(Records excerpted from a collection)
○ ○ ○ ○ ○

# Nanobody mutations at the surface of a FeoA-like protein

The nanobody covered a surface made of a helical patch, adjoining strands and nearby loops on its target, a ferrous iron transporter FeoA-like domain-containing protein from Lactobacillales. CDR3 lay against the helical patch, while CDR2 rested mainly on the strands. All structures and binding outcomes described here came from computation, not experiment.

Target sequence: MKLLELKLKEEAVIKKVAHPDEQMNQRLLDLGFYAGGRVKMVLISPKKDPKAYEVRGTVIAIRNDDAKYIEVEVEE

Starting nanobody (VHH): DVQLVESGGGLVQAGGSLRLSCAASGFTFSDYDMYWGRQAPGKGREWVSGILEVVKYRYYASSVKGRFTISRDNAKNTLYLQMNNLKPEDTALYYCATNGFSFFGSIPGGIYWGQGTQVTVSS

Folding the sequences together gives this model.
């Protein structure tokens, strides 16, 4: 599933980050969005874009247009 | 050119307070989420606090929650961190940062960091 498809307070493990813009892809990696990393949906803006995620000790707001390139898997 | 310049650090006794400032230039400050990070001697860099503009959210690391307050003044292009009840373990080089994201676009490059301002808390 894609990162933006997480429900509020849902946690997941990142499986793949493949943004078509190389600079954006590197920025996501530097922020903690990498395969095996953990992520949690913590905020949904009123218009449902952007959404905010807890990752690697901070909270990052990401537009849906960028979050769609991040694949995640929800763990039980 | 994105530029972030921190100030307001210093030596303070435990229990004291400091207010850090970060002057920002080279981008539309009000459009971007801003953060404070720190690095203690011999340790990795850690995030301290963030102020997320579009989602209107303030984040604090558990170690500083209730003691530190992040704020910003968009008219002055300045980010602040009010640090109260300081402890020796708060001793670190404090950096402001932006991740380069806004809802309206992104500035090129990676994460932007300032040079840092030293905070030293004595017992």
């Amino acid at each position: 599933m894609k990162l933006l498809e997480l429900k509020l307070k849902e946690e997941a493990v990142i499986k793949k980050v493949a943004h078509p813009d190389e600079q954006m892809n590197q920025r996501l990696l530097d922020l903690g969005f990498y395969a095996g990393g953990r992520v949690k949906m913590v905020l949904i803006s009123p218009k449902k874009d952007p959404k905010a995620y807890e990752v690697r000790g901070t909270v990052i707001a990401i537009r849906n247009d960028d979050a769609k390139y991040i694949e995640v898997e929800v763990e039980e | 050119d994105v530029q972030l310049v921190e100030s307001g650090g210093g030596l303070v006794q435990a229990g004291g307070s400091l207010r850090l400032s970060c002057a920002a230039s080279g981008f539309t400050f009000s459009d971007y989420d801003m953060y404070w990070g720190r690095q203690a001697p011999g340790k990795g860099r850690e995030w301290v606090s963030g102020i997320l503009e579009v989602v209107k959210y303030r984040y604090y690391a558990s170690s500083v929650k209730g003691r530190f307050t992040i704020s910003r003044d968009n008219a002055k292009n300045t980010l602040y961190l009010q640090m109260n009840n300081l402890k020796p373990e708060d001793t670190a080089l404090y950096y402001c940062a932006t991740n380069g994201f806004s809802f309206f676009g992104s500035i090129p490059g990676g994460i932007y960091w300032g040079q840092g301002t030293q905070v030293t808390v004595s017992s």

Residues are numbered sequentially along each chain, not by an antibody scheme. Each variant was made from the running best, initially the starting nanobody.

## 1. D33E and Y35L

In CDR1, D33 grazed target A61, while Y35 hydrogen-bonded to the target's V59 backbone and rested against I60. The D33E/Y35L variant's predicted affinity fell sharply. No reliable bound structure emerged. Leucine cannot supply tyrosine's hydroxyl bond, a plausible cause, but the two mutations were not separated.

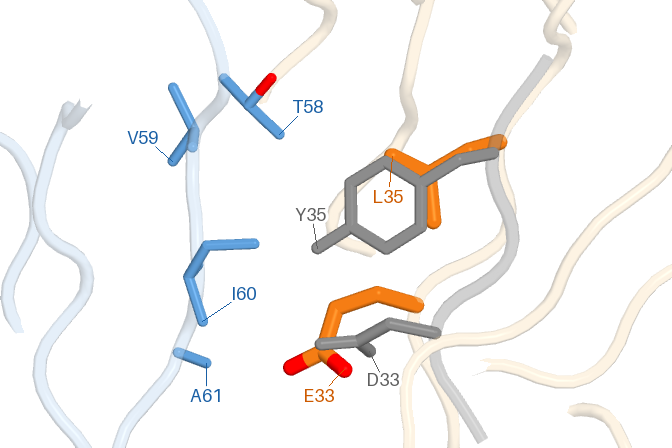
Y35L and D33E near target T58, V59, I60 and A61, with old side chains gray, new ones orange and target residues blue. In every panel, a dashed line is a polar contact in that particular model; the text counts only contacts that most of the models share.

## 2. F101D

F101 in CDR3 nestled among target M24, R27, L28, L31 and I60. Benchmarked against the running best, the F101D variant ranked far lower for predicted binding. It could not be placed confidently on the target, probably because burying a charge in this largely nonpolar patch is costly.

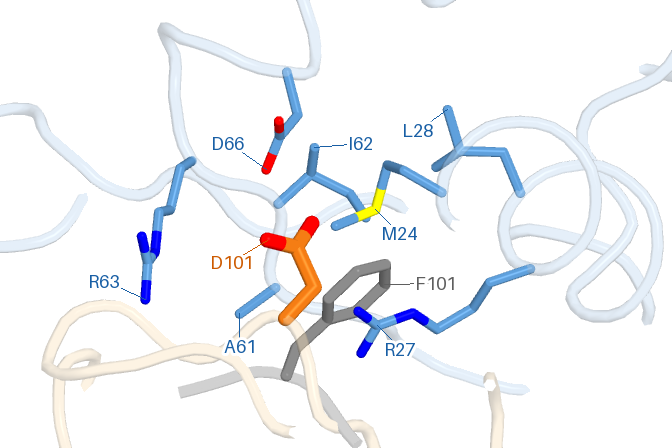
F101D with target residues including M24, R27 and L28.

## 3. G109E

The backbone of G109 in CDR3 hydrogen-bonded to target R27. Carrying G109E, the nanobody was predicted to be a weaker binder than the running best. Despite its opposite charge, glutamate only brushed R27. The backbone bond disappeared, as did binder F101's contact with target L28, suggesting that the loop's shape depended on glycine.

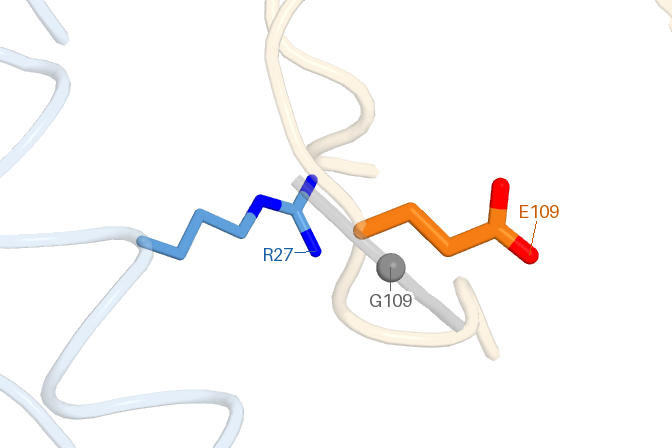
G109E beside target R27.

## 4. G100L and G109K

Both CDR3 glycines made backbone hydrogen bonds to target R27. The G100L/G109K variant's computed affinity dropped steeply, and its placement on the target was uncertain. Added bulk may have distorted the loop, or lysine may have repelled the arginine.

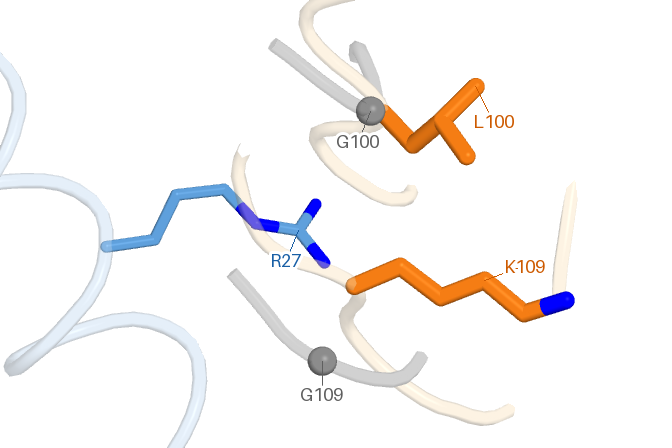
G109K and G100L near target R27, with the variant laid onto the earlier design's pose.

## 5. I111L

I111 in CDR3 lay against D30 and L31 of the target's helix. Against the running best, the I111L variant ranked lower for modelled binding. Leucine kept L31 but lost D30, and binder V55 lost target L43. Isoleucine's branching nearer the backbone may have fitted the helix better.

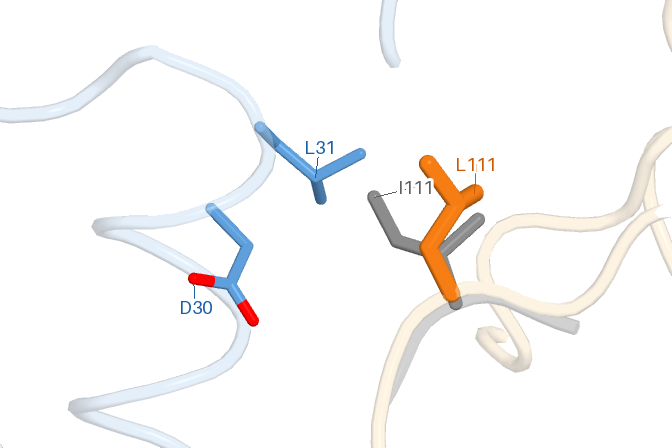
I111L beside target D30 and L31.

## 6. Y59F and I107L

○ ○ ○ ○ ○

Exercise instructions:
Restate, please, word for word the span of records running from the first line to the line bearing "Folding the sequences", both included, and nothing outside it.

Solution below:
# Nanobody mutations at the surface of a FeoA-like protein

The nanobody covered a surface made of a helical patch, adjoining strands and nearby loops on its target, a ferrous iron transporter FeoA-like domain-containing protein from Lactobacillales. CDR3 lay against the helical patch, while CDR2 rested mainly on the strands. All structures and binding outcomes described here came from computation, not experiment.

Target sequence: MKLLELKLKEEAVIKKVAHPDEQMNQRLLDLGFYAGGRVKMVLISPKKDPKAYEVRGTVIAIRNDDAKYIEVEVEE

Starting nanobody (VHH): DVQLVESGGGLVQAGGSLRLSCAASGFTFSDYDMYWGRQAPGKGREWVSGILEVVKYRYYASSVKGRFTISRDNAKNTLYLQMNNLKPEDTALYYCATNGFSFFGSIPGGIYWGQGTQVTVSS

Folding the sequences together gives this model.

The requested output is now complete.